→ Exercise requirements: Go through the listing below and repeat it exactly, dropping the pictures.

→ Data extract:
------------------------------------------------------------

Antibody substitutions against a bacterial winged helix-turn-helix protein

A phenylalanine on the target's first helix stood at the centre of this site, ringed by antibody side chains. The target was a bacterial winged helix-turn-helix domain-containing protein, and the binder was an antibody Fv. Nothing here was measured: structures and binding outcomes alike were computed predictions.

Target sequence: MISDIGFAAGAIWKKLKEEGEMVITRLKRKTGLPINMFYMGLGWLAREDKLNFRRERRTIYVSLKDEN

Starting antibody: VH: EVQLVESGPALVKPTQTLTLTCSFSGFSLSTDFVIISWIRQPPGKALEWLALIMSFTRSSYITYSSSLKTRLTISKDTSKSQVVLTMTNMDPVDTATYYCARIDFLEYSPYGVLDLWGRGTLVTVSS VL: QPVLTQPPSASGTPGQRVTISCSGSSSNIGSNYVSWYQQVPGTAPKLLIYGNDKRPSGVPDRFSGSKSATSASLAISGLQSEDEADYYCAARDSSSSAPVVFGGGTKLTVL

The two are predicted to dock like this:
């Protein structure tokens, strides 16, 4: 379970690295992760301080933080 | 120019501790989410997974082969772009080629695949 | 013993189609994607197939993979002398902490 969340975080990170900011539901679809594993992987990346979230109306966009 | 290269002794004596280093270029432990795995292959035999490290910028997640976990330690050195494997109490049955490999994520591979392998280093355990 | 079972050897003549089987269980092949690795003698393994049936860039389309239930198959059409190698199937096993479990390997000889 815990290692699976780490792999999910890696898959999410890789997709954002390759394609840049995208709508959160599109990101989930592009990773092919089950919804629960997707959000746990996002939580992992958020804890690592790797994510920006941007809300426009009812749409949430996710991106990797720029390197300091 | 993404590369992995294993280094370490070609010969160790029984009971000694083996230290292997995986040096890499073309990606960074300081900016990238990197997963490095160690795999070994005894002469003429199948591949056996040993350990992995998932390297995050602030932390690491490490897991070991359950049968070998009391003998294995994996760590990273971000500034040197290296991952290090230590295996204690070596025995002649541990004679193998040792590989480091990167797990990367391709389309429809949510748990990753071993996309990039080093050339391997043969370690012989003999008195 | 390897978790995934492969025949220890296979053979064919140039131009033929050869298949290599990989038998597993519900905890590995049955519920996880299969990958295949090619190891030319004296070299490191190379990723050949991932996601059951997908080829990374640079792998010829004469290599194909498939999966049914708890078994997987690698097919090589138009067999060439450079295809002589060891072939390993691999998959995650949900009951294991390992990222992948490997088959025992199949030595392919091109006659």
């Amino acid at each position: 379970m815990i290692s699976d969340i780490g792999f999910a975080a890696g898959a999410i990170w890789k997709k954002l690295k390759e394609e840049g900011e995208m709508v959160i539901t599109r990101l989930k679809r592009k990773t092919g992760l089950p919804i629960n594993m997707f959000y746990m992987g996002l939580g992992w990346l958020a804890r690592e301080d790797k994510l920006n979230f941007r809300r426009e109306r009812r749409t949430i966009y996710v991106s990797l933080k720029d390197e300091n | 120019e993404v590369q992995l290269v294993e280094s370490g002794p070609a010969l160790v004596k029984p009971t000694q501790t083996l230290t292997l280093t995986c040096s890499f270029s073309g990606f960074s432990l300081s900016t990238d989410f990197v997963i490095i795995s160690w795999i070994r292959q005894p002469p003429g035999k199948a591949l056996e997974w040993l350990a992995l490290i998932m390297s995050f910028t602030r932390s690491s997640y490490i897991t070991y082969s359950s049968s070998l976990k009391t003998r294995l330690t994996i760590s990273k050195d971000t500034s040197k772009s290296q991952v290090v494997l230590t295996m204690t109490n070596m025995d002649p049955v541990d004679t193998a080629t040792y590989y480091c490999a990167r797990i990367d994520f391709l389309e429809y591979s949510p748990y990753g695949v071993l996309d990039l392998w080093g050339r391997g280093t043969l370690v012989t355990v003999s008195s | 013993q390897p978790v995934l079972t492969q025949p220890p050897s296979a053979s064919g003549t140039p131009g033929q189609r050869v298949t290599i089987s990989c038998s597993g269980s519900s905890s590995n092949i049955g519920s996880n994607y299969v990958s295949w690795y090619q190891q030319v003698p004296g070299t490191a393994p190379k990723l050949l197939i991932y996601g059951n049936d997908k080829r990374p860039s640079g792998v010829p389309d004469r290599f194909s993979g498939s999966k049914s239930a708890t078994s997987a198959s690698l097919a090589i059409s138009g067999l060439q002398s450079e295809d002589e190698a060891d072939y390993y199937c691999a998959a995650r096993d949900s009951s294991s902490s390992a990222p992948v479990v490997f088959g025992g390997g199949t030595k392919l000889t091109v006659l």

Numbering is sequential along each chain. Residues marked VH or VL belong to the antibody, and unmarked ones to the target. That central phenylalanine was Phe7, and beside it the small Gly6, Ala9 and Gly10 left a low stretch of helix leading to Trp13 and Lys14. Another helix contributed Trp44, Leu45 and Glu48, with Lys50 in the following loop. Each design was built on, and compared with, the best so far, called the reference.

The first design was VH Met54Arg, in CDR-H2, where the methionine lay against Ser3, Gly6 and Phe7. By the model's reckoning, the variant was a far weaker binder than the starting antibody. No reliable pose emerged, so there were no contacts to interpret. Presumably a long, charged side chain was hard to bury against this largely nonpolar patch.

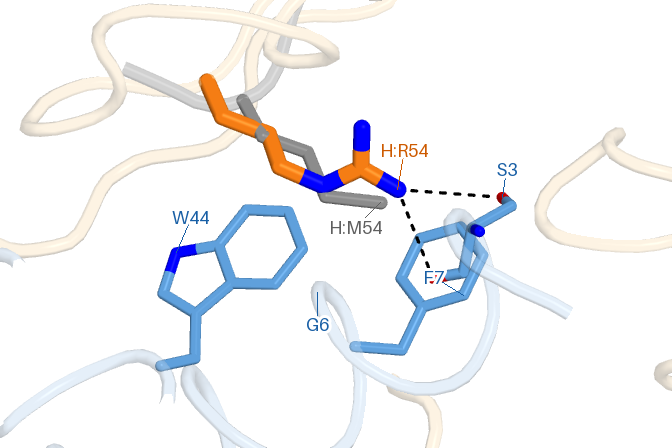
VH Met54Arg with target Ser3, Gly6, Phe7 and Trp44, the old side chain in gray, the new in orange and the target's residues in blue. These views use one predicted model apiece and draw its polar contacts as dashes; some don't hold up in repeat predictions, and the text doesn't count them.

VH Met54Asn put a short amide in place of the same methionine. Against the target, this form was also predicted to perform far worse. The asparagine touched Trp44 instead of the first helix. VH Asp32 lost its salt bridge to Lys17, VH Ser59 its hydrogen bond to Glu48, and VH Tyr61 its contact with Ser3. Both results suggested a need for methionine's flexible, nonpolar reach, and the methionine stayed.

------------------------------------------------------------

→ Final answer:
Antibody substitutions against a bacterial winged helix-turn-helix protein

A phenylalanine on the target's first helix stood at the centre of this site, ringed by antibody side chains. The target was a bacterial winged helix-turn-helix domain-containing protein, and the binder was an antibody Fv. Nothing here was measured: structures and binding outcomes alike were computed predictions.

Target sequence: MISDIGFAAGAIWKKLKEEGEMVITRLKRKTGLPINMFYMGLGWLAREDKLNFRRERRTIYVSLKDEN

Starting antibody: VH: EVQLVESGPALVKPTQTLTLTCSFSGFSLSTDFVIISWIRQPPGKALEWLALIMSFTRSSYITYSSSLKTRLTISKDTSKSQVVLTMTNMDPVDTATYYCARIDFLEYSPYGVLDLWGRGTLVTVSS VL: QPVLTQPPSASGTPGQRVTISCSGSSSNIGSNYVSWYQQVPGTAPKLLIYGNDKRPSGVPDRFSGSKSATSASLAISGLQSEDEADYYCAARDSSSSAPVVFGGGTKLTVL

The two are predicted to dock like this:
């Protein structure tokens, strides 16, 4: 379970690295992760301080933080 | 120019501790989410997974082969772009080629695949 | 013993189609994607197939993979002398902490 969340975080990170900011539901679809594993992987990346979230109306966009 | 290269002794004596280093270029432990795995292959035999490290910028997640976990330690050195494997109490049955490999994520591979392998280093355990 | 079972050897003549089987269980092949690795003698393994049936860039389309239930198959059409190698199937096993479990390997000889 815990290692699976780490792999999910890696898959999410890789997709954002390759394609840049995208709508959160599109990101989930592009990773092919089950919804629960997707959000746990996002939580992992958020804890690592790797994510920006941007809300426009009812749409949430996710991106990797720029390197300091 | 993404590369992995294993280094370490070609010969160790029984009971000694083996230290292997995986040096890499073309990606960074300081900016990238990197997963490095160690795999070994005894002469003429199948591949056996040993350990992995998932390297995050602030932390690491490490897991070991359950049968070998009391003998294995994996760590990273971000500034040197290296991952290090230590295996204690070596025995002649541990004679193998040792590989480091990167797990990367391709389309429809949510748990990753071993996309990039080093050339391997043969370690012989003999008195 | 390897978790995934492969025949220890296979053979064919140039131009033929050869298949290599990989038998597993519900905890590995049955519920996880299969990958295949090619190891030319004296070299490191190379990723050949991932996601059951997908080829990374640079792998010829004469290599194909498939999966049914708890078994997987690698097919090589138009067999060439450079295809002589060891072939390993691999998959995650949900009951294991390992990222992948490997088959025992199949030595392919091109006659």
């Amino acid at each position: 379970m815990i290692s699976d969340i780490g792999f999910a975080a890696g898959a999410i990170w890789k997709k954002l690295k390759e394609e840049g900011e995208m709508v959160i539901t599109r990101l989930k679809r592009k990773t092919g992760l089950p919804i629960n594993m997707f959000y746990m992987g996002l939580g992992w990346l958020a804890r690592e301080d790797k994510l920006n979230f941007r809300r426009e109306r009812r749409t949430i966009y996710v991106s990797l933080k720029d390197e300091n | 120019e993404v590369q992995l290269v294993e280094s370490g002794p070609a010969l160790v004596k029984p009971t000694q501790t083996l230290t292997l280093t995986c040096s890499f270029s073309g990606f960074s432990l300081s900016t990238d989410f990197v997963i490095i795995s160690w795999i070994r292959q005894p002469p003429g035999k199948a591949l056996e997974w040993l350990a992995l490290i998932m390297s995050f910028t602030r932390s690491s997640y490490i897991t070991y082969s359950s049968s070998l976990k009391t003998r294995l330690t994996i760590s990273k050195d971000t500034s040197k772009s290296q991952v290090v494997l230590t295996m204690t109490n070596m025995d002649p049955v541990d004679t193998a080629t040792y590989y480091c490999a990167r797990i990367d994520f391709l389309e429809y591979s949510p748990y990753g695949v071993l996309d990039l392998w080093g050339r391997g280093t043969l370690v012989t355990v003999s008195s | 013993q390897p978790v995934l079972t492969q025949p220890p050897s296979a053979s064919g003549t140039p131009g033929q189609r050869v298949t290599i089987s990989c038998s597993g269980s519900s905890s590995n092949i049955g519920s996880n994607y299969v990958s295949w690795y090619q190891q030319v003698p004296g070299t490191a393994p190379k990723l050949l197939i991932y996601g059951n049936d997908k080829r990374p860039s640079g792998v010829p389309d004469r290599f194909s993979g498939s999966k049914s239930a708890t078994s997987a198959s690698l097919a090589i059409s138009g067999l060439q002398s450079e295809d002589e190698a060891d072939y390993y199937c691999a998959a995650r096993d949900s009951s294991s902490s390992a990222p992948v479990v490997f088959g025992g390997g199949t030595k392919l000889t091109v006659l």

Numbering is sequential along each chain. Residues marked VH or VL belong to the antibody, and unmarked ones to the target. That central phenylalanine was Phe7, and beside it the small Gly6, Ala9 and Gly10 left a low stretch of helix leading to Trp13 and Lys14. Another helix contributed Trp44, Leu45 and Glu48, with Lys50 in the following loop. Each design was built on, and compared with, the best so far, called the reference.

The first design was VH Met54Arg, in CDR-H2, where the methionine lay against Ser3, Gly6 and Phe7. By the model's reckoning, the variant was a far weaker binder than the starting antibody. No reliable pose emerged, so there were no contacts to interpret. Presumably a long, charged side chain was hard to bury against this largely nonpolar patch.

VH Met54Arg with target Ser3, Gly6, Phe7 and Trp44, the old side chain in gray, the new in orange and the target's residues in blue. These views use one predicted model apiece and draw its polar contacts as dashes; some don't hold up in repeat predictions, and the text doesn't count them.

VH Met54Asn put a short amide in place of the same methionine. Against the target, this form was also predicted to perform far worse. The asparagine touched Trp44 instead of the first helix. VH Asp32 lost its salt bridge to Lys17, VH Ser59 its hydrogen bond to Glu48, and VH Tyr61 its contact with Ser3. Both results suggested a need for methionine's flexible, nonpolar reach, and the methionine stayed.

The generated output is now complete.